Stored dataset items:
^^^^
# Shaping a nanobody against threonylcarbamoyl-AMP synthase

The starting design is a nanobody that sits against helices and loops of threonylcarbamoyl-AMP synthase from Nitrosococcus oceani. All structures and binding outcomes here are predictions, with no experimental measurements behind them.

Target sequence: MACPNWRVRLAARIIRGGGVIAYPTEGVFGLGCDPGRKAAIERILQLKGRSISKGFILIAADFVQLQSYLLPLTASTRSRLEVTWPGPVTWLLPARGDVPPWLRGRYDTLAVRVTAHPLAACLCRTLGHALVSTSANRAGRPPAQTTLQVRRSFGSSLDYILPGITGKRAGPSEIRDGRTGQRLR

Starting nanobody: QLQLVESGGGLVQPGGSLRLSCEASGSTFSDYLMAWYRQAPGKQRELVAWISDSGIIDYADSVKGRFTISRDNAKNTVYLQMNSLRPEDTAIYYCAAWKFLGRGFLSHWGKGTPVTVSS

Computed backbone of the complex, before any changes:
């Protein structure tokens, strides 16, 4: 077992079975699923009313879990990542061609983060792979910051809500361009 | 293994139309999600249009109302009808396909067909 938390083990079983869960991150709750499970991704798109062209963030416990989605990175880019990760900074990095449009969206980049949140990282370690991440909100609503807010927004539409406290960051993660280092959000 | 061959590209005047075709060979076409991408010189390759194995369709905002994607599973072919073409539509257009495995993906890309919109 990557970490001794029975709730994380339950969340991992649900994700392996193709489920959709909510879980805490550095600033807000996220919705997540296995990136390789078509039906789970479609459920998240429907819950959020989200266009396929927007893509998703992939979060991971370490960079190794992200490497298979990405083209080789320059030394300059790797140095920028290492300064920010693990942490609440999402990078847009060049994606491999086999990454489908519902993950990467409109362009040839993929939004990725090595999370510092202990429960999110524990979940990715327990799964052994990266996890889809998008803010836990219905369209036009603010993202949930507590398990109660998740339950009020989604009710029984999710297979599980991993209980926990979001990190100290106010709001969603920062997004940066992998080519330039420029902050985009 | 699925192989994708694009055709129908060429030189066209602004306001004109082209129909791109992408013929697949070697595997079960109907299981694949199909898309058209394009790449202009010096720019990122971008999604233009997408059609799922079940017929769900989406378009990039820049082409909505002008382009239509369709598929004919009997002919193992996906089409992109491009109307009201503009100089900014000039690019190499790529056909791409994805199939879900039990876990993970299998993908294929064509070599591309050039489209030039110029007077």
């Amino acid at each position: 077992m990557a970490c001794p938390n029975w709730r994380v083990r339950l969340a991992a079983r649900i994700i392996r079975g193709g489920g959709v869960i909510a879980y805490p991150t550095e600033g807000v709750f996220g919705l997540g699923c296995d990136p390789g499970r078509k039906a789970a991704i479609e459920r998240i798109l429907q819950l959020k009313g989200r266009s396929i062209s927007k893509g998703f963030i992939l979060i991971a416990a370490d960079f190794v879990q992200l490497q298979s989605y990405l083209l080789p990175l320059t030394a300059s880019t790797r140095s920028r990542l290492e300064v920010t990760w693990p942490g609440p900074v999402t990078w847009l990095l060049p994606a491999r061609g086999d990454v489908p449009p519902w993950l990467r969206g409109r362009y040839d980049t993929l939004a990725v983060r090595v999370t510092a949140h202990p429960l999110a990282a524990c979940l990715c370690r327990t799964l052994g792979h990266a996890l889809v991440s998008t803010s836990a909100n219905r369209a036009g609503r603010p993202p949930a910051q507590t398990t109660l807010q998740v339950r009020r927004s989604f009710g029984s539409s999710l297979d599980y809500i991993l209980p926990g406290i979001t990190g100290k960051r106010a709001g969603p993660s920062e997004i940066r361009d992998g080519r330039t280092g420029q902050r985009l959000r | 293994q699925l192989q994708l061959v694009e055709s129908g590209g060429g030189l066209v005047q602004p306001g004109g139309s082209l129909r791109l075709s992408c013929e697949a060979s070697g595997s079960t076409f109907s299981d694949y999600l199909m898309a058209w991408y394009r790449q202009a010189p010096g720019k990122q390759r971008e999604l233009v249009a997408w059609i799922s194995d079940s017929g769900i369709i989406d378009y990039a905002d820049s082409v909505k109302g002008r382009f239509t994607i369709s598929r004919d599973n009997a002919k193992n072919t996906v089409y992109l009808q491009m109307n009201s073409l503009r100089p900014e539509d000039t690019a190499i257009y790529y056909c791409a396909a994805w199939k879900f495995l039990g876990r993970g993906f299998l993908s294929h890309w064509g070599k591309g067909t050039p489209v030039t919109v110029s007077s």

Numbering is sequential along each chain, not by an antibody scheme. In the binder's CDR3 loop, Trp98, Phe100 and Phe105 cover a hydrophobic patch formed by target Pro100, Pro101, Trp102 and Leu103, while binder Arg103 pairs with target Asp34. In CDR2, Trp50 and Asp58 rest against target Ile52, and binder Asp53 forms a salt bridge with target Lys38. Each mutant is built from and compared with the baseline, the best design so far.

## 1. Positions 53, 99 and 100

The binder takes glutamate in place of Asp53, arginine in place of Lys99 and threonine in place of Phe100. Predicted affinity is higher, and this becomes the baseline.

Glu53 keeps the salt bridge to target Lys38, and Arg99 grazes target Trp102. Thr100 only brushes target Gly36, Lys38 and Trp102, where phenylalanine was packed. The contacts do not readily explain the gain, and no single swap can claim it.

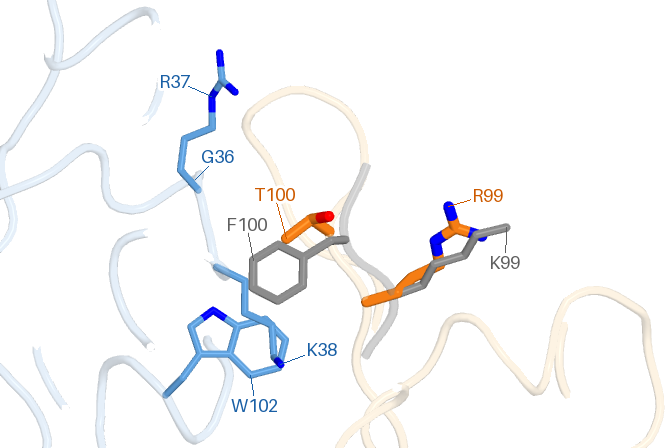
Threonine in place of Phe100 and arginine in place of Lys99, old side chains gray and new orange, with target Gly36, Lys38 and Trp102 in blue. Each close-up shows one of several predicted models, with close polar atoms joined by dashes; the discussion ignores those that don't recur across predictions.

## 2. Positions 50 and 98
^^^^
*What is being asked*:
Would you print all of the entries exactly, omitting any image?

*Worked solution*:
# Shaping a nanobody against threonylcarbamoyl-AMP synthase

The starting design is a nanobody that sits against helices and loops of threonylcarbamoyl-AMP synthase from Nitrosococcus oceani. All structures and binding outcomes here are predictions, with no experimental measurements behind them.

Target sequence: MACPNWRVRLAARIIRGGGVIAYPTEGVFGLGCDPGRKAAIERILQLKGRSISKGFILIAADFVQLQSYLLPLTASTRSRLEVTWPGPVTWLLPARGDVPPWLRGRYDTLAVRVTAHPLAACLCRTLGHALVSTSANRAGRPPAQTTLQVRRSFGSSLDYILPGITGKRAGPSEIRDGRTGQRLR

Starting nanobody: QLQLVESGGGLVQPGGSLRLSCEASGSTFSDYLMAWYRQAPGKQRELVAWISDSGIIDYADSVKGRFTISRDNAKNTVYLQMNSLRPEDTAIYYCAAWKFLGRGFLSHWGKGTPVTVSS

Computed backbone of the complex, before any changes:
């Protein structure tokens, strides 16, 4: 077992079975699923009313879990990542061609983060792979910051809500361009 | 293994139309999600249009109302009808396909067909 938390083990079983869960991150709750499970991704798109062209963030416990989605990175880019990760900074990095449009969206980049949140990282370690991440909100609503807010927004539409406290960051993660280092959000 | 061959590209005047075709060979076409991408010189390759194995369709905002994607599973072919073409539509257009495995993906890309919109 990557970490001794029975709730994380339950969340991992649900994700392996193709489920959709909510879980805490550095600033807000996220919705997540296995990136390789078509039906789970479609459920998240429907819950959020989200266009396929927007893509998703992939979060991971370490960079190794992200490497298979990405083209080789320059030394300059790797140095920028290492300064920010693990942490609440999402990078847009060049994606491999086999990454489908519902993950990467409109362009040839993929939004990725090595999370510092202990429960999110524990979940990715327990799964052994990266996890889809998008803010836990219905369209036009603010993202949930507590398990109660998740339950009020989604009710029984999710297979599980991993209980926990979001990190100290106010709001969603920062997004940066992998080519330039420029902050985009 | 699925192989994708694009055709129908060429030189066209602004306001004109082209129909791109992408013929697949070697595997079960109907299981694949199909898309058209394009790449202009010096720019990122971008999604233009997408059609799922079940017929769900989406378009990039820049082409909505002008382009239509369709598929004919009997002919193992996906089409992109491009109307009201503009100089900014000039690019190499790529056909791409994805199939879900039990876990993970299998993908294929064509070599591309050039489209030039110029007077």
């Amino acid at each position: 077992m990557a970490c001794p938390n029975w709730r994380v083990r339950l969340a991992a079983r649900i994700i392996r079975g193709g489920g959709v869960i909510a879980y805490p991150t550095e600033g807000v709750f996220g919705l997540g699923c296995d990136p390789g499970r078509k039906a789970a991704i479609e459920r998240i798109l429907q819950l959020k009313g989200r266009s396929i062209s927007k893509g998703f963030i992939l979060i991971a416990a370490d960079f190794v879990q992200l490497q298979s989605y990405l083209l080789p990175l320059t030394a300059s880019t790797r140095s920028r990542l290492e300064v920010t990760w693990p942490g609440p900074v999402t990078w847009l990095l060049p994606a491999r061609g086999d990454v489908p449009p519902w993950l990467r969206g409109r362009y040839d980049t993929l939004a990725v983060r090595v999370t510092a949140h202990p429960l999110a990282a524990c979940l990715c370690r327990t799964l052994g792979h990266a996890l889809v991440s998008t803010s836990a909100n219905r369209a036009g609503r603010p993202p949930a910051q507590t398990t109660l807010q998740v339950r009020r927004s989604f009710g029984s539409s999710l297979d599980y809500i991993l209980p926990g406290i979001t990190g100290k960051r106010a709001g969603p993660s920062e997004i940066r361009d992998g080519r330039t280092g420029q902050r985009l959000r | 293994q699925l192989q994708l061959v694009e055709s129908g590209g060429g030189l066209v005047q602004p306001g004109g139309s082209l129909r791109l075709s992408c013929e697949a060979s070697g595997s079960t076409f109907s299981d694949y999600l199909m898309a058209w991408y394009r790449q202009a010189p010096g720019k990122q390759r971008e999604l233009v249009a997408w059609i799922s194995d079940s017929g769900i369709i989406d378009y990039a905002d820049s082409v909505k109302g002008r382009f239509t994607i369709s598929r004919d599973n009997a002919k193992n072919t996906v089409y992109l009808q491009m109307n009201s073409l503009r100089p900014e539509d000039t690019a190499i257009y790529y056909c791409a396909a994805w199939k879900f495995l039990g876990r993970g993906f299998l993908s294929h890309w064509g070599k591309g067909t050039p489209v030039t919109v110029s007077s």

Numbering is sequential along each chain, not by an antibody scheme. In the binder's CDR3 loop, Trp98, Phe100 and Phe105 cover a hydrophobic patch formed by target Pro100, Pro101, Trp102 and Leu103, while binder Arg103 pairs with target Asp34. In CDR2, Trp50 and Asp58 rest against target Ile52, and binder Asp53 forms a salt bridge with target Lys38. Each mutant is built from and compared with the baseline, the best design so far.

## 1. Positions 53, 99 and 100

The binder takes glutamate in place of Asp53, arginine in place of Lys99 and threonine in place of Phe100. Predicted affinity is higher, and this becomes the baseline.

Glu53 keeps the salt bridge to target Lys38, and Arg99 grazes target Trp102. Thr100 only brushes target Gly36, Lys38 and Trp102, where phenylalanine was packed. The contacts do not readily explain the gain, and no single swap can claim it.

Threonine in place of Phe100 and arginine in place of Lys99, old side chains gray and new orange, with target Gly36, Lys38 and Trp102 in blue. Each close-up shows one of several predicted models, with close polar atoms joined by dashes; the discussion ignores those that don't recur across predictions.

## 2. Positions 50 and 98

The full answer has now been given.